A few years ago, Wyss-Coray and his colleagues compared blood from young and old people to pinpoint substances whose abundance changes with age. In the new study, they narrowed their search to just those age-associated bloodborne substances that are in some way directly related to vascular function. Topping the list was a circulating form of a protein constantly produced within endothelial cells and displayed on their surfaces.
The protein, VCAM1, is well known to immunologists. It’s a docking station for circulating cells of the immune system—a first stop in a passport-punching process that under certain relatively rare conditions grants those immune cells permission to migrate across the brain’s otherwise tightly closed border.
This protein gets sawed off of endothelial cell surfaces and dumped into the bloodstream by lawnmowerlike enzymes at pretty much the same rate it gets produced, so its population size on blood vessels remains relatively constant. But VCAM1’s abundance on blood vessel surfaces jumps markedly in the event of local injury or infection. That snags immune cells, which combat infectious pathogens and are essential to the healing process.
“At any given time, levels of circulating VCAM1 are a good proxy for the total amount of VCAM1 on the body’s blood-vessel endothelial cell surfaces,” Wyss-Coray said. Previous studies have linked high circulating VCAM1 levels to cancer, heart disease, stroke, Alzheimer’s disease, epilepsy and other inflammatory disorders.
Identifying the source of dysfunction
In the study, the researchers showed that VCAM1’s abundance on the endothelial cells comprising blood vessel walls in the mouse brains rises in old age, as well as in the brains of younger mice that are given infusions of older mice’s plasma, the cell-free, liquid portion of blood. Likewise, the researchers observed increased signs of inflammation in the older mice’s cells.
Wyss-Coray suspects that the tethering of immune cells to blood-vessel surfaces—particularly if immune cells are in an activated state due to an existing condition, such as injury or infection, or to old age—enhances the release of inflammatory proteins that penetrate blood vessel walls via specialized receptors on endothelial-cell surfaces.
Circulating VCAM1, though, wasn’t the source of brain dysfunction.
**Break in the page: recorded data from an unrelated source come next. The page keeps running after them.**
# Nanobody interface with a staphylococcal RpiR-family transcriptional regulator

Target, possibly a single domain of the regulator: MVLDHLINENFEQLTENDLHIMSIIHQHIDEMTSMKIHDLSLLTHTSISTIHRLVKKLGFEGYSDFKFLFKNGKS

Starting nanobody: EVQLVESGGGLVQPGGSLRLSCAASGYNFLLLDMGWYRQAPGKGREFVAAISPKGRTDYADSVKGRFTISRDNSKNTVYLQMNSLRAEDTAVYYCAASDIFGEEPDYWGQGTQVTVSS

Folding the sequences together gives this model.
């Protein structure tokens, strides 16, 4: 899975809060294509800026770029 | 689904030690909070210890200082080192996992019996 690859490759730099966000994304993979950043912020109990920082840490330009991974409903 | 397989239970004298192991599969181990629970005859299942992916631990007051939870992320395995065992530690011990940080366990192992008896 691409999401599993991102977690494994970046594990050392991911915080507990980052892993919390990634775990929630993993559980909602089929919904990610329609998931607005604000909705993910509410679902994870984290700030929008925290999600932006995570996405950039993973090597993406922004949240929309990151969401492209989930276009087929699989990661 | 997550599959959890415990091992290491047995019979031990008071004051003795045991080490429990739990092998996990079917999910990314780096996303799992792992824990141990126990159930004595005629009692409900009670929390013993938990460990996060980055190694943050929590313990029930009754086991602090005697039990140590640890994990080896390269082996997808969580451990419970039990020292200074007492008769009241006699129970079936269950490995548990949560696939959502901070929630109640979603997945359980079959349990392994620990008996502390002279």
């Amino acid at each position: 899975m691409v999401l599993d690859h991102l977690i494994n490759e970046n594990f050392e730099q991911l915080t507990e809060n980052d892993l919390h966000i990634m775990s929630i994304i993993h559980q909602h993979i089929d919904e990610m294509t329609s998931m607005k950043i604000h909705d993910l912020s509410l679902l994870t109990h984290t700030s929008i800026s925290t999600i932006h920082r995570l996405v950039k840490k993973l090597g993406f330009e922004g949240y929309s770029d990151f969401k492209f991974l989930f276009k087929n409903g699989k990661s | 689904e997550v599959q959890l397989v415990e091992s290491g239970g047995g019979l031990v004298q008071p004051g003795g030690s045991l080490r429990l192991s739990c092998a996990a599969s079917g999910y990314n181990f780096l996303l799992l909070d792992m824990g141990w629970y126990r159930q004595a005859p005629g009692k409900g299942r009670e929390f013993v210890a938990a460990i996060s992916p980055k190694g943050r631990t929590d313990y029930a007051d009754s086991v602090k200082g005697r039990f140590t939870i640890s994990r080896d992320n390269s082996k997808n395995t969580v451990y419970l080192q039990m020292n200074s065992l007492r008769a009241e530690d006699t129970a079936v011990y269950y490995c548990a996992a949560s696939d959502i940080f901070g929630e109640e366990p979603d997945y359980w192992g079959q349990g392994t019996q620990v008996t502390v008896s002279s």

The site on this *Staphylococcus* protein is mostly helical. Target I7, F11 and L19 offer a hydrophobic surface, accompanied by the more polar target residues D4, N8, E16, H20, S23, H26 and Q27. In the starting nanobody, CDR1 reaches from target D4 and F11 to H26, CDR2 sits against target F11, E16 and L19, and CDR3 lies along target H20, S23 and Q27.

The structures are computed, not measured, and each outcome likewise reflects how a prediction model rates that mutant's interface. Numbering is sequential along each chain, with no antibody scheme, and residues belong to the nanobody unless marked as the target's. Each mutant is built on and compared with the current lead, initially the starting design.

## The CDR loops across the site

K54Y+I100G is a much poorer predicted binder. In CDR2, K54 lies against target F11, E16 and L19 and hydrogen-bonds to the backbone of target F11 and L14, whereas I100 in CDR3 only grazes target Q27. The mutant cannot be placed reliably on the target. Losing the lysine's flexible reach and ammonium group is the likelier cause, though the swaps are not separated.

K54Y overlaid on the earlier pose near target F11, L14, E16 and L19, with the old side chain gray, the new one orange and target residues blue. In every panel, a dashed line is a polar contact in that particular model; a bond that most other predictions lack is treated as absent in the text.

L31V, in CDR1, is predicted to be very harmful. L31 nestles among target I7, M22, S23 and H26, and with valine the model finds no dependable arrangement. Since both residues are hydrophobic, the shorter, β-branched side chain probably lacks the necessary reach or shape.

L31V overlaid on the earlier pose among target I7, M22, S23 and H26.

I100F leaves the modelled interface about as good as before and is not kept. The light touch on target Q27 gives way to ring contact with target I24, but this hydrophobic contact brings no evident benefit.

When the investigators depleted old mice’s plasma of the protein before giving the plasma to young mice, they observed the same damaging effects in the hippocampus—reduced neurogenesis, increased microglial inflammation—they’d previously seen when young mice received old plasma.
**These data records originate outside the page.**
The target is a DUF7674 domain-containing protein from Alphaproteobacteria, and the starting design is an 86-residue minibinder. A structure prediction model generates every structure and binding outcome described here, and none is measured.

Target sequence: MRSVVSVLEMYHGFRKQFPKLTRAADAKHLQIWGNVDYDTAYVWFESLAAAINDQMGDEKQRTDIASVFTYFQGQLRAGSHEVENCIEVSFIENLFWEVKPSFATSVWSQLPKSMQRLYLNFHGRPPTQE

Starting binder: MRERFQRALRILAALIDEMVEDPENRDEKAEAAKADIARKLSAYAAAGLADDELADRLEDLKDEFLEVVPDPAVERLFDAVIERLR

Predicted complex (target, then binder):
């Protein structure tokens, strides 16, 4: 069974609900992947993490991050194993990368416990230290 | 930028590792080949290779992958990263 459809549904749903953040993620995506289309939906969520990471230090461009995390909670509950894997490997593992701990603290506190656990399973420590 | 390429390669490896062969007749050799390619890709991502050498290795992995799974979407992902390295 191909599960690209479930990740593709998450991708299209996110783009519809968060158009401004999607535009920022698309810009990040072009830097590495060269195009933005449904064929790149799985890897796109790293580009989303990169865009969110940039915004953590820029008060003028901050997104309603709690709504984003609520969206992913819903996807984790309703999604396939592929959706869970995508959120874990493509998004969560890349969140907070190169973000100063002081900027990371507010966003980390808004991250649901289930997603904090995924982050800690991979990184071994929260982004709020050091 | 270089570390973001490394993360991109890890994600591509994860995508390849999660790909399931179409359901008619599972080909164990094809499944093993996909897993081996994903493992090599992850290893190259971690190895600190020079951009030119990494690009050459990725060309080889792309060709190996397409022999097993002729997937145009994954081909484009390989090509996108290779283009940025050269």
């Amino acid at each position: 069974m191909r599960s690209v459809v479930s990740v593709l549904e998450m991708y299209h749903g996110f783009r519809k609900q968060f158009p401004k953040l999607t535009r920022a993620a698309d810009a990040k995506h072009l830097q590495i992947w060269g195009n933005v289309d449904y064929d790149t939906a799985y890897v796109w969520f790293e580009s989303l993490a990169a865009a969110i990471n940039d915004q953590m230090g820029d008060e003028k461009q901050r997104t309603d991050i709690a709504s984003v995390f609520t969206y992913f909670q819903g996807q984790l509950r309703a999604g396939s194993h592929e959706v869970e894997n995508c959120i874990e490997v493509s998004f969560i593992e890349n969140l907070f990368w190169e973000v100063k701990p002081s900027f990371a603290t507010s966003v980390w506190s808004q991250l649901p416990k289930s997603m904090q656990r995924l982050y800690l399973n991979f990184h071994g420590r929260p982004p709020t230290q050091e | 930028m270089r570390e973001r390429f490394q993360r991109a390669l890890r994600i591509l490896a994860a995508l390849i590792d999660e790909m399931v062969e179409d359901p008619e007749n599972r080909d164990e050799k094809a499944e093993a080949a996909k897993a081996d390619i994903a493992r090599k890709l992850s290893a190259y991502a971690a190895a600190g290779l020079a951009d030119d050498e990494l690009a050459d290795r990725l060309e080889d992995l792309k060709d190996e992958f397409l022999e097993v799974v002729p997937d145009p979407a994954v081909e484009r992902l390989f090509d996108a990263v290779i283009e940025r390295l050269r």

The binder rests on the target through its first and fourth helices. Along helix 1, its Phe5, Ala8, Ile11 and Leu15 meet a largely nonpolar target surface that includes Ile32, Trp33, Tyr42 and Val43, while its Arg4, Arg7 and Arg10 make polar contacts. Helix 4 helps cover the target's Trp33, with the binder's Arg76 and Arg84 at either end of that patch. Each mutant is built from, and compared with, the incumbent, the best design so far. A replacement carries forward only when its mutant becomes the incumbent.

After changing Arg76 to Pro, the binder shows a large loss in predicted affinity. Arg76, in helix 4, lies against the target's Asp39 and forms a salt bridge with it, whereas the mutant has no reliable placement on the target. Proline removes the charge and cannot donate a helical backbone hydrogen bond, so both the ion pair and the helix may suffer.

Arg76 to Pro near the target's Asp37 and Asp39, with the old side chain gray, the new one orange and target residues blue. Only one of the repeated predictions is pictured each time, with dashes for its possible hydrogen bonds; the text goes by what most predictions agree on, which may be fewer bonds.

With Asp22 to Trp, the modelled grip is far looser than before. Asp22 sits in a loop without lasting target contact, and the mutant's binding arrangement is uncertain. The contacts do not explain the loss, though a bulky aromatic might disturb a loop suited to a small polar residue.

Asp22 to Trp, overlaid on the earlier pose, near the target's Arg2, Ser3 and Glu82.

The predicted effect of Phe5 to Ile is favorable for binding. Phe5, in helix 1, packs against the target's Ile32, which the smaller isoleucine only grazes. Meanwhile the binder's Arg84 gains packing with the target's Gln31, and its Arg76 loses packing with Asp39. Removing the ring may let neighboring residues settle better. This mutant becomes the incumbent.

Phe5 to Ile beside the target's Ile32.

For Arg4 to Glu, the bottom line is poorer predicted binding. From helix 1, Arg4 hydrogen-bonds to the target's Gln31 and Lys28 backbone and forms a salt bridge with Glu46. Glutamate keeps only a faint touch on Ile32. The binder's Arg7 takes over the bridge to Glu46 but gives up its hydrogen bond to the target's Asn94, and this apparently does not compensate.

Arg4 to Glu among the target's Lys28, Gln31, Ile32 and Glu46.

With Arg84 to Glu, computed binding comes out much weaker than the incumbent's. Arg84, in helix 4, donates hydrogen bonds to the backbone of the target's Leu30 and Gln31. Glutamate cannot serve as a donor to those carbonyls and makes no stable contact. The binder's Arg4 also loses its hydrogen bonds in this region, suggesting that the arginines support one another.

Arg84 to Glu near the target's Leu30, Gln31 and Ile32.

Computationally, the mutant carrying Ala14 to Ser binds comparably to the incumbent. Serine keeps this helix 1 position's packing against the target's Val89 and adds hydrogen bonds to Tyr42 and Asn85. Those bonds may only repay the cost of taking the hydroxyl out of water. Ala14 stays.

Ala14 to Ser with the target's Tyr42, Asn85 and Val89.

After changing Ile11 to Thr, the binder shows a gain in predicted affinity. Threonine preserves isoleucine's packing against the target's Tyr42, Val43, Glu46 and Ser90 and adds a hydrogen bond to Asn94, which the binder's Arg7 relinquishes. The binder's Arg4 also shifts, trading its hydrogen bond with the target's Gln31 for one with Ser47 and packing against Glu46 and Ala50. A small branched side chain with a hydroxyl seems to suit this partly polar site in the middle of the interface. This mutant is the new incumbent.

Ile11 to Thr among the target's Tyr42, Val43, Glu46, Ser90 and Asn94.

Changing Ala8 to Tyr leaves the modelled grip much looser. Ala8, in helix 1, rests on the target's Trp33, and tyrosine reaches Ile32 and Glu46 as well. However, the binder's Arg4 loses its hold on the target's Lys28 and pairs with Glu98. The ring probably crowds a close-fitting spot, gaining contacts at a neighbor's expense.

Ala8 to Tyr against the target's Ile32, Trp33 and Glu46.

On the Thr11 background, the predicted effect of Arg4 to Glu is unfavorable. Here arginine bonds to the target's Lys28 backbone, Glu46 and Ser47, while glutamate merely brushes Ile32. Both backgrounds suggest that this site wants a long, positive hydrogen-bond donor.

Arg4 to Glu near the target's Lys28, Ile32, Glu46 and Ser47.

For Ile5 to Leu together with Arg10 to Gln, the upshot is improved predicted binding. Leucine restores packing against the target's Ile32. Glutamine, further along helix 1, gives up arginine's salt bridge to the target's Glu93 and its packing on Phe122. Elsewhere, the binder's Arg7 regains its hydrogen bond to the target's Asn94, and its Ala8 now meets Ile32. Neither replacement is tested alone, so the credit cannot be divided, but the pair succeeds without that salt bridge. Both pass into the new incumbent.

Deleting the gene encoding VCAM1 in mice brains prevented the protein’s production in the brain’s endothelial cells. If this deletion was performed in young adulthood, the mice no longer suffered reduced neurogenesis or increased microglial inflammation when they grew older.
The researchers achieved the same results with monoclonal antibodies, specialized proteins that bind avidly and exclusively to their target. Three weeks of treatment with a monoclonal antibody directly targeting and blocking VCAM1 was enough to increase neurogenesis and diminish microglial reactivity in older mice’s hippocampi.
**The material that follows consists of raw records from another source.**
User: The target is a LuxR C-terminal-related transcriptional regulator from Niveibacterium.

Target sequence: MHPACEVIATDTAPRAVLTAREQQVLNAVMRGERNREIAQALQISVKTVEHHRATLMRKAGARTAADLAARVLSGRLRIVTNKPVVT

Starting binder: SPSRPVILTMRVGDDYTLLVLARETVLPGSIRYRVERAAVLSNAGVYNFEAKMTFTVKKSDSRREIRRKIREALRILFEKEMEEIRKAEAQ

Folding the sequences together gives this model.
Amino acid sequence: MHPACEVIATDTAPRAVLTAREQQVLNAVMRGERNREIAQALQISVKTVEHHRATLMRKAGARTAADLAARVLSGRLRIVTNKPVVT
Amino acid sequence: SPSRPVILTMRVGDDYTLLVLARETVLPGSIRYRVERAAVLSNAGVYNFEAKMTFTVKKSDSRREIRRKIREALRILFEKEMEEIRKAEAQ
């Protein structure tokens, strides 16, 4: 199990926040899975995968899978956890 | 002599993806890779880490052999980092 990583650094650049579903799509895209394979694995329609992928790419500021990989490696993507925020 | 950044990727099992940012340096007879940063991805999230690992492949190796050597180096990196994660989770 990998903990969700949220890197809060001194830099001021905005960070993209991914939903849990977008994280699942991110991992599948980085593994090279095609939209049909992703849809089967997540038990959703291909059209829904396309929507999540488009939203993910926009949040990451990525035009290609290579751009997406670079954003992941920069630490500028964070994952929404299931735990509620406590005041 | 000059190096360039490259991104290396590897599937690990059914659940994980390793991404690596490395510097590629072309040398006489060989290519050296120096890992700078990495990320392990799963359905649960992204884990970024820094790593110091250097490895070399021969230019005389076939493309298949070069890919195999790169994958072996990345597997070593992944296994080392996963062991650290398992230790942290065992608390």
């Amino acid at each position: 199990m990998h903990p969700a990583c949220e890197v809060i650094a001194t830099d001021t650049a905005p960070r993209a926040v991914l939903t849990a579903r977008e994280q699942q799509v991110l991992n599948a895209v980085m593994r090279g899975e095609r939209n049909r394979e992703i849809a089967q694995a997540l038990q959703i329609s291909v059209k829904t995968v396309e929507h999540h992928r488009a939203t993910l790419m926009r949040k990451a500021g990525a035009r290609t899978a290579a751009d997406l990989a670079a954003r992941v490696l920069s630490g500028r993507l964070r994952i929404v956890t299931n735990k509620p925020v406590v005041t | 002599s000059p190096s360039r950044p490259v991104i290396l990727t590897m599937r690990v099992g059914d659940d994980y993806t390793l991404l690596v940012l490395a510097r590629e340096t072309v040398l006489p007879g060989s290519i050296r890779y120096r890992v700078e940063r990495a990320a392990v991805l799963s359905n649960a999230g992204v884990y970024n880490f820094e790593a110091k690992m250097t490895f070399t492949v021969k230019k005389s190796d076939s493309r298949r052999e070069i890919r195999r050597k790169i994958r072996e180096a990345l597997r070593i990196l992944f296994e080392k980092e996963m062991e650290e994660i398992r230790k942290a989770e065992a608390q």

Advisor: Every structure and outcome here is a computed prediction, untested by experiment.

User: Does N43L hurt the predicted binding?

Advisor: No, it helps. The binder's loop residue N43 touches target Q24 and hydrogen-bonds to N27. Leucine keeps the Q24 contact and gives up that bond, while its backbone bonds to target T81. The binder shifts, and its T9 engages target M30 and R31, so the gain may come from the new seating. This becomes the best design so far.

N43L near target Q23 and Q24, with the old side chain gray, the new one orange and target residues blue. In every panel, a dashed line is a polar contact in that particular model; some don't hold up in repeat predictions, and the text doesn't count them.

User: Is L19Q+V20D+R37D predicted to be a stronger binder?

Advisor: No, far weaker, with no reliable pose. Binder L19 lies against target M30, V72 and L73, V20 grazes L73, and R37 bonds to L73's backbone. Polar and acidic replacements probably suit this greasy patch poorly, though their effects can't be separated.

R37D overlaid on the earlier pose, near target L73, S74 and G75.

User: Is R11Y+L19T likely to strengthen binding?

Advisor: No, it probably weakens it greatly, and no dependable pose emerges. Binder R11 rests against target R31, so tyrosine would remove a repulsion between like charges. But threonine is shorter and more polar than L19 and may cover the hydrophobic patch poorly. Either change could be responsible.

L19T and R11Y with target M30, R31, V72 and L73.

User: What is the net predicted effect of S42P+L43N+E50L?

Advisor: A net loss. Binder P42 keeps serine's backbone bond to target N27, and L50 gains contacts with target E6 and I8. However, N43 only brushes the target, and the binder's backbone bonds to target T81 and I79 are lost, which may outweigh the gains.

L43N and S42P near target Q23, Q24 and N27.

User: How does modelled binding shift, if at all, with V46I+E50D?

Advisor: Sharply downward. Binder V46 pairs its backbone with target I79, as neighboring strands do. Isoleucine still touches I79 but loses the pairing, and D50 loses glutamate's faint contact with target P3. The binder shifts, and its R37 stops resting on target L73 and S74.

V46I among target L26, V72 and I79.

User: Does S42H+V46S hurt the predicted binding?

These mice aced a battery of mental-acuity tests. One test, the Barnes maze, involves a table from which mice want to escape. The table has lots of holes through which the mouse can fall a short distance onto the floor (although not far enough to cause an injury). But one hole connects to a tube mounted horizontally under it, providing a comforting escape to the mice. The mouse must learn and remember how to get to the “safety” hole.
Once they were fully trained, older mice treated with this antibody reached the escape hole in the Barnes maze as quickly as young mice.